The Mortgage Rescue Scheme
The Mortgage Rescue Scheme is the name for a £285 million fund set up by the government to help some homeowners struggling with their mortgage. This should not be confused with so-called “mortgage rescue” schemes offered by some private companies, which often involve an individual purchasing a mortgage borrower’s home at a discount and then promising to rent it back to them.

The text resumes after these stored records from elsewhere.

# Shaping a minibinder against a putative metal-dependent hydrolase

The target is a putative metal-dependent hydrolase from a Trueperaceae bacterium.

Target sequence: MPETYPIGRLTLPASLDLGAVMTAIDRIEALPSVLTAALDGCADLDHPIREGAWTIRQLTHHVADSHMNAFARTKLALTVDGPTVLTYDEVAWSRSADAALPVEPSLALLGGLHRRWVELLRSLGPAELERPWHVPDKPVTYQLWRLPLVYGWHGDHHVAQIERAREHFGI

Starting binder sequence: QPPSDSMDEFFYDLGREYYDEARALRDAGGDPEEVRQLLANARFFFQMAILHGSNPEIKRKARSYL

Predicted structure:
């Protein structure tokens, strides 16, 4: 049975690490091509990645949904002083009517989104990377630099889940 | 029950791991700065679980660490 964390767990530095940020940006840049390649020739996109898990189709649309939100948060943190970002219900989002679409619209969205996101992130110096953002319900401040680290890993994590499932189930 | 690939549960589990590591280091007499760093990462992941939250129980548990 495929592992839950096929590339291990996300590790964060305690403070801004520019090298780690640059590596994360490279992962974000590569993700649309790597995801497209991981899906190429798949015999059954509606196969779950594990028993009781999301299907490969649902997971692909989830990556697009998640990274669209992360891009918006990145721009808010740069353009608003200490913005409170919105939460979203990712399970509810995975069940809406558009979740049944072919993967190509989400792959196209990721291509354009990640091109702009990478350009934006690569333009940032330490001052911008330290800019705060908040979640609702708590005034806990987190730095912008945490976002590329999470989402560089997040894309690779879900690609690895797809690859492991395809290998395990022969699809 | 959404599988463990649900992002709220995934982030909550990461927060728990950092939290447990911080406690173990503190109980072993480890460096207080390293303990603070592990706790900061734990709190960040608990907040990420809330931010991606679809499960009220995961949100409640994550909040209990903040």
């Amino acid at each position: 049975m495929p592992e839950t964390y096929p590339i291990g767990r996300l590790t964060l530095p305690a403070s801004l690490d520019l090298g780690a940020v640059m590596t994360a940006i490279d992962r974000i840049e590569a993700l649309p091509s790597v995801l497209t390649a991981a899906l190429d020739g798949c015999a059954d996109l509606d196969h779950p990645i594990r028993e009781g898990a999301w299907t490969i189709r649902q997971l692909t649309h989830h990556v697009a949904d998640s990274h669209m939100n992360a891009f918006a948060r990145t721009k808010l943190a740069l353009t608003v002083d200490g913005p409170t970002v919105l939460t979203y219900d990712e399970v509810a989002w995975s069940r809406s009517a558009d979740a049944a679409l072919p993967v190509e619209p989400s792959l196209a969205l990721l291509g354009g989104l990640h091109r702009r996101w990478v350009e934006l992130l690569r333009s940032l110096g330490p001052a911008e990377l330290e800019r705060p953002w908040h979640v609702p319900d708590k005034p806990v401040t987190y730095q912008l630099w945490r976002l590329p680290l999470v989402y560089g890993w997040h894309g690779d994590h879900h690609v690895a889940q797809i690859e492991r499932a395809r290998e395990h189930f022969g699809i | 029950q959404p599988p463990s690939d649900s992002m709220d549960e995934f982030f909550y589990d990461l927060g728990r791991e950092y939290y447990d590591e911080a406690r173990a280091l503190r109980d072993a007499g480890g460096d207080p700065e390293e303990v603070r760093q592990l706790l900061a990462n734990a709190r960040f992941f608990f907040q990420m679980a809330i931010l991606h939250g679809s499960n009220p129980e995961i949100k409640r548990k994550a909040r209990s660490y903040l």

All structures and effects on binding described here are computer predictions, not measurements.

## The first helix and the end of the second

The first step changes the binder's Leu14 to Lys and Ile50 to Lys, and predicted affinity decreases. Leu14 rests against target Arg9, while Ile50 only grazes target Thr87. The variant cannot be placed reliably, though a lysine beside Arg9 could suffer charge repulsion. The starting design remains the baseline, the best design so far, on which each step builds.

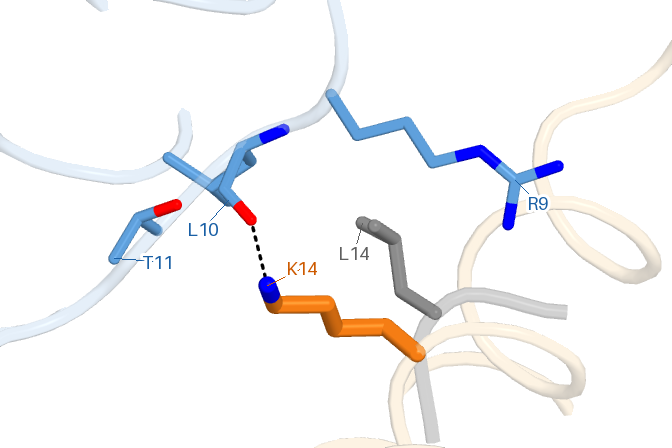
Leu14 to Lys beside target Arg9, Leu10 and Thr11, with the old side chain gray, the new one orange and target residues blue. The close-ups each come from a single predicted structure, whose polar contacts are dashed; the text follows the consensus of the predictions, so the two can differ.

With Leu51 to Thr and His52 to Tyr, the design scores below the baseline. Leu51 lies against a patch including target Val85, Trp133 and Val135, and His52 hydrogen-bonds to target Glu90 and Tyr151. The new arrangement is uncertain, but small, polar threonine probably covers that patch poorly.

The government’s Mortgage Rescue Scheme was designed to help homeowners having trouble paying their mortgage and who would have nowhere else to live if their home was repossessed. The scheme is aimed at the most vulnerable households and there are strict rules about who is eligible to be helped by the scheme. It was anticipated that about 6000 households would be helped by the Mortgage Rescue Scheme over a period of two years. However, the Scheme has received criticism from some quarters because of the small number of households it has helped.
The Mortgage Rescue Scheme was introduced in June 2008 in Wales and January 2009 in England. A similar scheme has been in operation in Scotland since 2003.
How the Mortgage Rescue Scheme WorksThe Mortgage Rescue Scheme may take one of two forms depending on an applicant’s circumstances. Both versions of the Scheme are operated by the government in association with Registered Social Landlords.
The two types of assistance available under the Scheme are:
- Shared Equity – The Registered Social Landlord (RSL) will provide a loan which will redeem part of the existing mortgage, thereby reducing the monthly instalments payable by the homeowner. In return for providing this loan the RSL will receive a share of the equity in the property. This version of the scheme is most likely to apply to those who have a regular income but who have been hit by increased living expenses.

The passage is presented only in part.